Let's not kid ourselves. The 47 Senators (aka clowns) have no real concerns about Iran. Probably the majority of them would not be able to even find it on a map.
What these 47 politicians are concerned about is that the first black man elected President of the United States (twice) would succeed where those before him have failed.
In 2015, the opposition party is more interested in scoring political points than in practicing international diplomacy. Only seven Republican Senators put country ahead of party by not signing the letter. Senators Lamar Alexander (TN), Susan Collins (ME), Thad Cochran (MS), Dan Coats (IN), Jeff Flake (AZ), Lisa Murkowski (AK), and Bob Corker (TN) did not sign the letter. The other 47 Republican Senators did.
Those 47 Senators are so intent on undermining the current President that they would rather see him fail than allow the White House to secure an agreement with Iran. Presidential contenders Ted Cruz, Rand Paul, and Marco Rubio may win the allegiance of anti-Obama voters with this maneuver, but they have also shown by meddling in the diplomatic process, that they are more interested in political posturing, than they are in working for the future safety and security of the American people.

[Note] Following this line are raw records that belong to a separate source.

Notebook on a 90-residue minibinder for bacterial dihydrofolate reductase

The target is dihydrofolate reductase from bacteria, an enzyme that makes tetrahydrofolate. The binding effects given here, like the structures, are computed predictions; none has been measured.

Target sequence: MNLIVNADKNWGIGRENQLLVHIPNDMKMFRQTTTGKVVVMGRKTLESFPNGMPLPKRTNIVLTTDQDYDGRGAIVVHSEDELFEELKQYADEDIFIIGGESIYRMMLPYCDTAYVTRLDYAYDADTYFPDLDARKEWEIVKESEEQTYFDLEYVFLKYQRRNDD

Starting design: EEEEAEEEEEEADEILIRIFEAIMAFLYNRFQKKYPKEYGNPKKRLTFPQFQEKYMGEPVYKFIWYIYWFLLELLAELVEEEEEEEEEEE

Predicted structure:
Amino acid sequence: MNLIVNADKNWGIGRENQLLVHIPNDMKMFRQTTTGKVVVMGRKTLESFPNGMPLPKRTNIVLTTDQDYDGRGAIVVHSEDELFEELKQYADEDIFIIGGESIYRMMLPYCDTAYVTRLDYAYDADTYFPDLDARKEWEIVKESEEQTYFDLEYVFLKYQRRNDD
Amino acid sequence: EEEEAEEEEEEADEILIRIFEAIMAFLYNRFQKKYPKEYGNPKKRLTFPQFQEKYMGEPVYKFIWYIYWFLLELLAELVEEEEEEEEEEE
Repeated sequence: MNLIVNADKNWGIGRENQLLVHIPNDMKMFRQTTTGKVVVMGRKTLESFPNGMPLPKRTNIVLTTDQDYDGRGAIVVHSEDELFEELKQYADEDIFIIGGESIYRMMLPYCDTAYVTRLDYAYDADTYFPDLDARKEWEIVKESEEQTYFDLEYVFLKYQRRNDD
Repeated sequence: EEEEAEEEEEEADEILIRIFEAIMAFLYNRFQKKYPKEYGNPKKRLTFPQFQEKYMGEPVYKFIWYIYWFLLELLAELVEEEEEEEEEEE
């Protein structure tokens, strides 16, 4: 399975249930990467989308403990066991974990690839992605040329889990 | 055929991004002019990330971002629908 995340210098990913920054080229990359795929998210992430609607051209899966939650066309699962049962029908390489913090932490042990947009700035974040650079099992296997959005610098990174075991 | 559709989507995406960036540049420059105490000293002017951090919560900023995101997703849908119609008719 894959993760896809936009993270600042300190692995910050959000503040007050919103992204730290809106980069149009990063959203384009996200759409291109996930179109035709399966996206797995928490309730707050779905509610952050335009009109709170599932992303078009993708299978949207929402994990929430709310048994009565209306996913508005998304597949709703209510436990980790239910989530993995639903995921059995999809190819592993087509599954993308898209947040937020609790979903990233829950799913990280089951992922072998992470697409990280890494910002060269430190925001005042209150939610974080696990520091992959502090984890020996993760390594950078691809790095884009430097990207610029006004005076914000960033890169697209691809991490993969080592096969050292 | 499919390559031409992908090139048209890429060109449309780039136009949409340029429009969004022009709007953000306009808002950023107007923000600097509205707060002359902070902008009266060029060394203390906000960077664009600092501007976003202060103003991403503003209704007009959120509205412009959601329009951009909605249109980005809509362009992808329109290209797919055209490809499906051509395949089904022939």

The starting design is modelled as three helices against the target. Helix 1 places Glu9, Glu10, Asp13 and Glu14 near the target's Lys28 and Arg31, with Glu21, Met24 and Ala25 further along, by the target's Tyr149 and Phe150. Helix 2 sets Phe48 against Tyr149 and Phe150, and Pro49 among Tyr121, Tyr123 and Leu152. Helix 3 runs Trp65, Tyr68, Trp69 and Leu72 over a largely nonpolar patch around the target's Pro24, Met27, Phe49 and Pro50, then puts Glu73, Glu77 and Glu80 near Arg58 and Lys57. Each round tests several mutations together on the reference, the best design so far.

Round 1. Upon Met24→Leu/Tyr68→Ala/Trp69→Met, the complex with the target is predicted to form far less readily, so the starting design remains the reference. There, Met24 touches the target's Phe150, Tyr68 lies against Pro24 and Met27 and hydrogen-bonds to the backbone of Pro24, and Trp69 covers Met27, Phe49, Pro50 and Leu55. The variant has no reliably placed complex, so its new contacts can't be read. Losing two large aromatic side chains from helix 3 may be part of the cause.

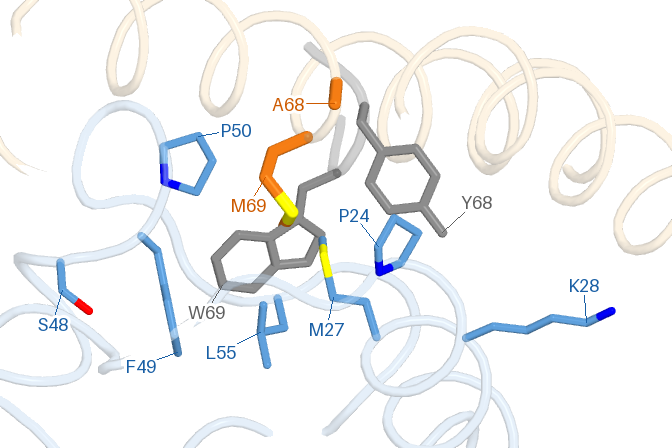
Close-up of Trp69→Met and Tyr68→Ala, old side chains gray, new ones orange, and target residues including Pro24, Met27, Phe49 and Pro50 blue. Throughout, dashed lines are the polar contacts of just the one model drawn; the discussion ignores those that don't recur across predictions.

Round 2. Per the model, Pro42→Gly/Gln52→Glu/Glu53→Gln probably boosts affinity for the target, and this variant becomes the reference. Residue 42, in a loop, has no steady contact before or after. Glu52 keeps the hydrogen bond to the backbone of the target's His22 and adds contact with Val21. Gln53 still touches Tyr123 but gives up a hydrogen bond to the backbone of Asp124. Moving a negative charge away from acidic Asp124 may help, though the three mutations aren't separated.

Beyond the amusing inaccuracies about U.S. parliamentary order, it seems there are some features of the nuclear negotiations that the signatory senators don’t fully understand — not only on the terms of the deal, but also on who would be party to an agreement.
There are no negotiations on Iran’s “nuclear-weapons program” because the world’s intelligence agencies (including those of the U.S. and Israel) do not believe Iran is currently building nuclear weapons, nor has it made a strategic decision to use its civilian nuclear infrastructure to produce a bomb. An active Iranian nuclear-weapons program would render moot the current negotiations, because Iran would be in fundamental violation of the Nuclear Non-Proliferation Treaty (NPT).
The current negotiations are focused on strengthening verifiable safeguards against weaponization over-and-above those required by the NPT, yet the Republican-led Congress, egged on by Israeli Prime Minister Benjamin Netanyahu, is warning that those goals are insufficient, and the terms and time-frame of the deal are unacceptable.
The key element missing from the GOP Senators’ letter, however, is that the deal is not being negotiated between Iran and the United States; it is being negotiated between Iran and the P5+1 group, in which the U.S. is joined by Britain, France, Germany, Russia and China. Even if the U.S. is the key player in that group, the deal being pursued reflects an international consensus — the same consensus that has made sanctions against Iran so effective.